■ What is required
Only the lines below from the one containing "Binder L104I with" to the one containing "The CDR2 pair" should be repeated, both included and unchanged.
______________________________
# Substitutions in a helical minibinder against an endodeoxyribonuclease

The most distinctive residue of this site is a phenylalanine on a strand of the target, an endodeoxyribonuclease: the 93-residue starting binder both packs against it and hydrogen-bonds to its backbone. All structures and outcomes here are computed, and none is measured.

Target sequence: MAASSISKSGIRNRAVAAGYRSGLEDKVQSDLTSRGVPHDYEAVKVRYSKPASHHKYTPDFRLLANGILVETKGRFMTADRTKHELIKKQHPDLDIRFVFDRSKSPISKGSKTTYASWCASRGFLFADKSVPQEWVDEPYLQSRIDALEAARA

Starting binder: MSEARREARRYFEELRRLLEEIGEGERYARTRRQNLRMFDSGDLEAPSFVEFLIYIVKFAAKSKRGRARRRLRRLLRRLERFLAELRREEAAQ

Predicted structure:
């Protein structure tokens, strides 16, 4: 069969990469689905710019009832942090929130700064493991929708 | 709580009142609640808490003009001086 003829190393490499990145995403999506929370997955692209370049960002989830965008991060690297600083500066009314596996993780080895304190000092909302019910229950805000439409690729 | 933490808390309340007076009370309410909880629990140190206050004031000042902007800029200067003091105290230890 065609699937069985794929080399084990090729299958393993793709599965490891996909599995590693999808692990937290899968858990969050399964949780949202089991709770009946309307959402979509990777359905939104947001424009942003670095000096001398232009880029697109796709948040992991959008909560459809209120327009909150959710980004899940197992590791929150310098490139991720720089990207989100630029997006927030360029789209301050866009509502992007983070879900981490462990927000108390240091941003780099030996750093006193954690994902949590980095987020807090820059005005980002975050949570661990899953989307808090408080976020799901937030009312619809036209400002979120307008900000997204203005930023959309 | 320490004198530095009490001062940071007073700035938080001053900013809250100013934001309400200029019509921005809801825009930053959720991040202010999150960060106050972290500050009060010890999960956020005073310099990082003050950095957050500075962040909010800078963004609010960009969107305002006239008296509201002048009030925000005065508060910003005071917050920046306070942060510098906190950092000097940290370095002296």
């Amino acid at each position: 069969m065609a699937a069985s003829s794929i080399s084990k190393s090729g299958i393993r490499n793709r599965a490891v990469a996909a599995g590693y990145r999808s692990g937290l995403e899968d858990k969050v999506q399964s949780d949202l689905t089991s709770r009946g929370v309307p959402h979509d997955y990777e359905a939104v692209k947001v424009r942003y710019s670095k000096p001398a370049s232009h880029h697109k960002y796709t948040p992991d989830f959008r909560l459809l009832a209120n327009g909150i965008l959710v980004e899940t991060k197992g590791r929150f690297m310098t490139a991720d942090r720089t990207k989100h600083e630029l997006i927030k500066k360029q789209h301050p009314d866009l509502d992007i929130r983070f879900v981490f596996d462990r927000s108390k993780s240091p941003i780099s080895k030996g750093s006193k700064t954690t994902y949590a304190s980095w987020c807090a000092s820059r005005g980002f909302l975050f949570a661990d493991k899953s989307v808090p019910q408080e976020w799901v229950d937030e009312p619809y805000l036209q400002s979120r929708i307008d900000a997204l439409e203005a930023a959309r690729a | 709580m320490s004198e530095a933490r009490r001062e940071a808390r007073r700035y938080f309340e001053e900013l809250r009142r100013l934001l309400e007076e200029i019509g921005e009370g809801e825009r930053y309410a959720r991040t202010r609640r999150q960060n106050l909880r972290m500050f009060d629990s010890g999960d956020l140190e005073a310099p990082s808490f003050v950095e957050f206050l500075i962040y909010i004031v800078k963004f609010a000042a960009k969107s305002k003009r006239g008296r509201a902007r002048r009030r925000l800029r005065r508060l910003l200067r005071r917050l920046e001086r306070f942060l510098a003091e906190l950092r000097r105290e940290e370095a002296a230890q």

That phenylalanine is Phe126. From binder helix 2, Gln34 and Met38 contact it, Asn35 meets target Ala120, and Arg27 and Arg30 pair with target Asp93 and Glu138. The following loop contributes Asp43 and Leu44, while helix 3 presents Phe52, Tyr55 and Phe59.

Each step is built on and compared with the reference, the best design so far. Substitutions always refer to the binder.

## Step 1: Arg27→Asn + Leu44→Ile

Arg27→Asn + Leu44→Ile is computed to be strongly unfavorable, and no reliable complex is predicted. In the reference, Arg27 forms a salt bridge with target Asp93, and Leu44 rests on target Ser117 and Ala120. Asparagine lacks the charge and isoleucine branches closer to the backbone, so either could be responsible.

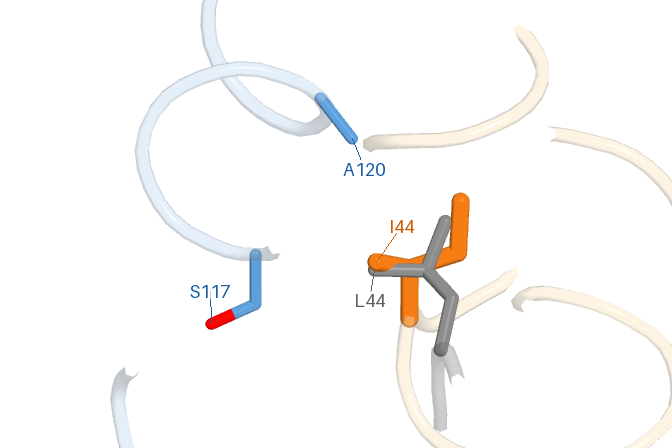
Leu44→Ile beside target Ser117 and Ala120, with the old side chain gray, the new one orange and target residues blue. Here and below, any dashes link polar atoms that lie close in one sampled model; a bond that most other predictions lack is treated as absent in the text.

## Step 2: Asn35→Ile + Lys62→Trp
______________________________
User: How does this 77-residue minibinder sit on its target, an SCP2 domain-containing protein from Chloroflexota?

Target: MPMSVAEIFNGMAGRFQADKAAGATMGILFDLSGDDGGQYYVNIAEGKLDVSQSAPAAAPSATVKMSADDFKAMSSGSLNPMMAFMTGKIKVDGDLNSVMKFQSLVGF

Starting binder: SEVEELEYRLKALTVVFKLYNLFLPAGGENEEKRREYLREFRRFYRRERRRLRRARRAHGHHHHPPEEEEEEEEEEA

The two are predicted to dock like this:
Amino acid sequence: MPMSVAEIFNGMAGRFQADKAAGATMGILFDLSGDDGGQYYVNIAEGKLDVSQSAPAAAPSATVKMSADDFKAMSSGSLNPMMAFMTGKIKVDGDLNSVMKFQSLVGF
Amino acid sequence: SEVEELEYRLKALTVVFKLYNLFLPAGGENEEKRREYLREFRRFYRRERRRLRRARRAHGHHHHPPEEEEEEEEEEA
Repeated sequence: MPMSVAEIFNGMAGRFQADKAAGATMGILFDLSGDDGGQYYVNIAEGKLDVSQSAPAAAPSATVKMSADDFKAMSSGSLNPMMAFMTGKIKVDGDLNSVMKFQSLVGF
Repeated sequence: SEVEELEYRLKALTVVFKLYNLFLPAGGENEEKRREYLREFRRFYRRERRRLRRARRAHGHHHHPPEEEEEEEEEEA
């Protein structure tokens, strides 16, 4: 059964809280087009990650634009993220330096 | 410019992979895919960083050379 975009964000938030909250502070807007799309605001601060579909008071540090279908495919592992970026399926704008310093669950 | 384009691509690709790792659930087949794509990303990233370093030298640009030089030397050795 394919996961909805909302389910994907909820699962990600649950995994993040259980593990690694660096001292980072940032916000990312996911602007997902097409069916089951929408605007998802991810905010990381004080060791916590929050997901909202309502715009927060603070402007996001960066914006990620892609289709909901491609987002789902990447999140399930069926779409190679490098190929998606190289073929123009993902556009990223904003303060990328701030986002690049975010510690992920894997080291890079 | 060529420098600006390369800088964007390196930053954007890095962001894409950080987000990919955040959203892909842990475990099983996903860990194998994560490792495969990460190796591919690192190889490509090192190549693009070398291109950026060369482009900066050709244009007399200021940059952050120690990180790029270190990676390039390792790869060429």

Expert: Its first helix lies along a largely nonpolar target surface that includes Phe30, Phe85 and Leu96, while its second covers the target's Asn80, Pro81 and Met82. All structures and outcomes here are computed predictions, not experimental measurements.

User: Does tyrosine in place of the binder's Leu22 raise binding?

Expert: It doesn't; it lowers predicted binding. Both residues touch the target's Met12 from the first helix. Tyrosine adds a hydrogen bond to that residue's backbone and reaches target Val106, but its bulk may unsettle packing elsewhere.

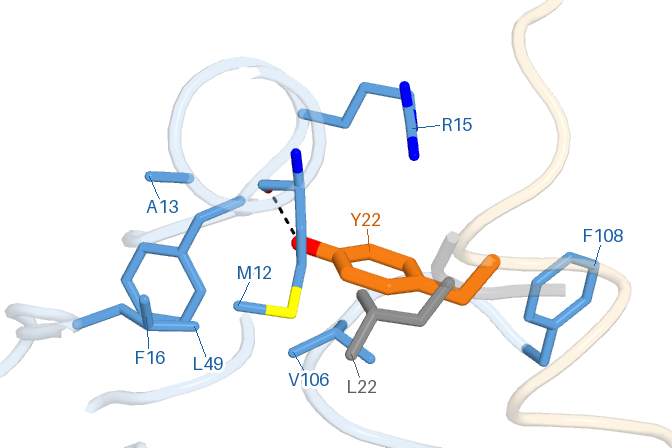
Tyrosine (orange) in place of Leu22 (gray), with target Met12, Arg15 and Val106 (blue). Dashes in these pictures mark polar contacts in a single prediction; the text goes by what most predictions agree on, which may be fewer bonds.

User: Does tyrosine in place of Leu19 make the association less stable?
______________________________
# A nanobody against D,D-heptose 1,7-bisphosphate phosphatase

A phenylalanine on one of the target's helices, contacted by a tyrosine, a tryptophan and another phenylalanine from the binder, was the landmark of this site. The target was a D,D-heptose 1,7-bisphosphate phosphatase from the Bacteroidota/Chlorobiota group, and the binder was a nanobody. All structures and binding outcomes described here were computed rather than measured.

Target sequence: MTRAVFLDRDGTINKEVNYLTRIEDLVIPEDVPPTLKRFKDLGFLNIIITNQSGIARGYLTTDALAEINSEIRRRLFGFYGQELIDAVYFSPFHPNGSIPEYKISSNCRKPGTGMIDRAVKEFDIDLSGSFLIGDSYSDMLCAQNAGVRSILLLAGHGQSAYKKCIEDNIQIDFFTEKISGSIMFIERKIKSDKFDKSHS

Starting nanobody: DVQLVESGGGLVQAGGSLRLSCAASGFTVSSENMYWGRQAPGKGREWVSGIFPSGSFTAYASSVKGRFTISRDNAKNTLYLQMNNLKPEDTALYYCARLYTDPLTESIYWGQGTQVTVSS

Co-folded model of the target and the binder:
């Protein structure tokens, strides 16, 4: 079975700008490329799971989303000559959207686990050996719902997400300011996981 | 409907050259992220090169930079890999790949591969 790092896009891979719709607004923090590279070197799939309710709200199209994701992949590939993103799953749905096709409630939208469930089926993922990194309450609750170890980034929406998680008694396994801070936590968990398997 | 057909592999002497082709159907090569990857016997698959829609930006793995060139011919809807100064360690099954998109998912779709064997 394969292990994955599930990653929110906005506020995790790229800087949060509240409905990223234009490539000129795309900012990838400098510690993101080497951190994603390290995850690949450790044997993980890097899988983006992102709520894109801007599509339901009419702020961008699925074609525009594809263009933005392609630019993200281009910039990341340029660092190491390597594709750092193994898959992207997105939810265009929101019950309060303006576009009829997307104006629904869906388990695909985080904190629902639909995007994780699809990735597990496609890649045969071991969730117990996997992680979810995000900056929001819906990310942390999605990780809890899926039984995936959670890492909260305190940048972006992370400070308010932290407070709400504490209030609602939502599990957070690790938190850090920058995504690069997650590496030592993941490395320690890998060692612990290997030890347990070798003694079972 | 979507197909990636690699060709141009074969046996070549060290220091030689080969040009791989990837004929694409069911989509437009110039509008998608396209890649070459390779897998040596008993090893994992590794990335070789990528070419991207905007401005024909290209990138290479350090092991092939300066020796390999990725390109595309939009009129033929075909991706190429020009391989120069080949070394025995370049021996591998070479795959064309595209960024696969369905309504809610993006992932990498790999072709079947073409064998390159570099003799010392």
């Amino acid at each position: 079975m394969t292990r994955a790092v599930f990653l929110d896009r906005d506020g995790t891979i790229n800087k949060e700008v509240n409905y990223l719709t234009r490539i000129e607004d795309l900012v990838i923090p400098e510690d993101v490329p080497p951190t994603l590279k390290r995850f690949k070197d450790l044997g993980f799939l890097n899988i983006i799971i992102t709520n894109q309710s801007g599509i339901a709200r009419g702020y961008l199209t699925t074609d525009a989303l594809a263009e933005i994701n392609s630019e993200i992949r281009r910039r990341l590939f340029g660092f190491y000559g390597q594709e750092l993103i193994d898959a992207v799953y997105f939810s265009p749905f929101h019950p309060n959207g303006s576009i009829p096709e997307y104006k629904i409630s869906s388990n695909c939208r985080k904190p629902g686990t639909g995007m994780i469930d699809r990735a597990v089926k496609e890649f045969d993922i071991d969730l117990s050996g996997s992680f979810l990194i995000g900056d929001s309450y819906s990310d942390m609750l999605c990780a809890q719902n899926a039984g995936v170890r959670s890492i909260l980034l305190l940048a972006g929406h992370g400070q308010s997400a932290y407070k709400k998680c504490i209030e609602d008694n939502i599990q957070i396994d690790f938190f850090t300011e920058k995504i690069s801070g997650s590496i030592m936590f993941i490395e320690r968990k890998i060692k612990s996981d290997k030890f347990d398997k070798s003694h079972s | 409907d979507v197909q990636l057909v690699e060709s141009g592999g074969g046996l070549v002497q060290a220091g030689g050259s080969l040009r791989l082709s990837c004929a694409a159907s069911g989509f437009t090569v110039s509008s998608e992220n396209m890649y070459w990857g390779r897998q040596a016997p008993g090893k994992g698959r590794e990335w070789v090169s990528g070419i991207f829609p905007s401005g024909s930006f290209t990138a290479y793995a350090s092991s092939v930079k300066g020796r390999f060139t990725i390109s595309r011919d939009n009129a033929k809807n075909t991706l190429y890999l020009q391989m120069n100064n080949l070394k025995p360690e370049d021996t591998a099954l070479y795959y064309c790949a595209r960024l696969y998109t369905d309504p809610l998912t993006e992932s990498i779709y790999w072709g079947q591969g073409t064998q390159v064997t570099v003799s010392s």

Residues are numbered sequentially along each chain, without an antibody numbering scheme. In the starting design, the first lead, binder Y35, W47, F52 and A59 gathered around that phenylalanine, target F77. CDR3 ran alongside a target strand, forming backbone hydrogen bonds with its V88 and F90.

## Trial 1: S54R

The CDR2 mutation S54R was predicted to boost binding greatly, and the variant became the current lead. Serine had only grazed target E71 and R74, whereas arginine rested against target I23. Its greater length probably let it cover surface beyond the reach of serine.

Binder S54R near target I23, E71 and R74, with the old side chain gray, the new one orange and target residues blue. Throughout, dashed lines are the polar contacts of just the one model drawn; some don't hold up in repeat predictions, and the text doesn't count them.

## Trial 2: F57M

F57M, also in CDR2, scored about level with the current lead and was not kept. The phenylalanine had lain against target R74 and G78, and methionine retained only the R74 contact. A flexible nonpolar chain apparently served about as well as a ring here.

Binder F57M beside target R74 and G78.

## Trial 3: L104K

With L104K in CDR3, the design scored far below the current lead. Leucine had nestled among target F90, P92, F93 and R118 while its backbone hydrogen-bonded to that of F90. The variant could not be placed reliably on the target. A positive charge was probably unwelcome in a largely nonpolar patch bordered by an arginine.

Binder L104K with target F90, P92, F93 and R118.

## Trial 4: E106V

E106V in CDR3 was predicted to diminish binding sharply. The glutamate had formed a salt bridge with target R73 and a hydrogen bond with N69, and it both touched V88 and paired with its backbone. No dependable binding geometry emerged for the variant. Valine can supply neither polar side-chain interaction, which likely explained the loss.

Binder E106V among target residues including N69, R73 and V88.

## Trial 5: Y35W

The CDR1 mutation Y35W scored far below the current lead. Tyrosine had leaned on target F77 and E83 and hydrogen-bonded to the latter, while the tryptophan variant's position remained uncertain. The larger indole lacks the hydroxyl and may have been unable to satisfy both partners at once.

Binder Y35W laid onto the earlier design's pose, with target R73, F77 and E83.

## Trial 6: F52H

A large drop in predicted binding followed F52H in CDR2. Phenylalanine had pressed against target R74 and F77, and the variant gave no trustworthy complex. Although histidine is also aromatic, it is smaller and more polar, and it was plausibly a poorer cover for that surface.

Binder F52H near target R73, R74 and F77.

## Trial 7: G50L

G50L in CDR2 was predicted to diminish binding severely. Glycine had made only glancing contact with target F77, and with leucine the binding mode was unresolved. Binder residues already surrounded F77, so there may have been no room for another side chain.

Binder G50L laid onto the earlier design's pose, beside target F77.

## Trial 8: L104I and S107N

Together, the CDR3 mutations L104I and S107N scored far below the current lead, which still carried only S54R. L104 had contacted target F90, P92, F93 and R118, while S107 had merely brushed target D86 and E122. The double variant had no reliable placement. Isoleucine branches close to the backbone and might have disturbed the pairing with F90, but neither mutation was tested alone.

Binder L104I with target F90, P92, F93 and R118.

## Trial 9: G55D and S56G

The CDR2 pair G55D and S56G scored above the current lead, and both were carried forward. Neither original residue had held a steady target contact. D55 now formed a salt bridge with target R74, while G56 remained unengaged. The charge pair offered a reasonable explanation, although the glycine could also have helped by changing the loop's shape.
______________________________
■ Finished task
Binder L104I with target F90, P92, F93 and R118.

## Trial 9: G55D and S56G

The CDR2 pair G55D and S56G scored above the current lead, and both were carried forward. Neither original residue had held a steady target contact. D55 now formed a salt bridge with target R74, while G56 remained unengaged. The charge pair offered a reasonable explanation, although the glycine could also have helped by changing the loop's shape.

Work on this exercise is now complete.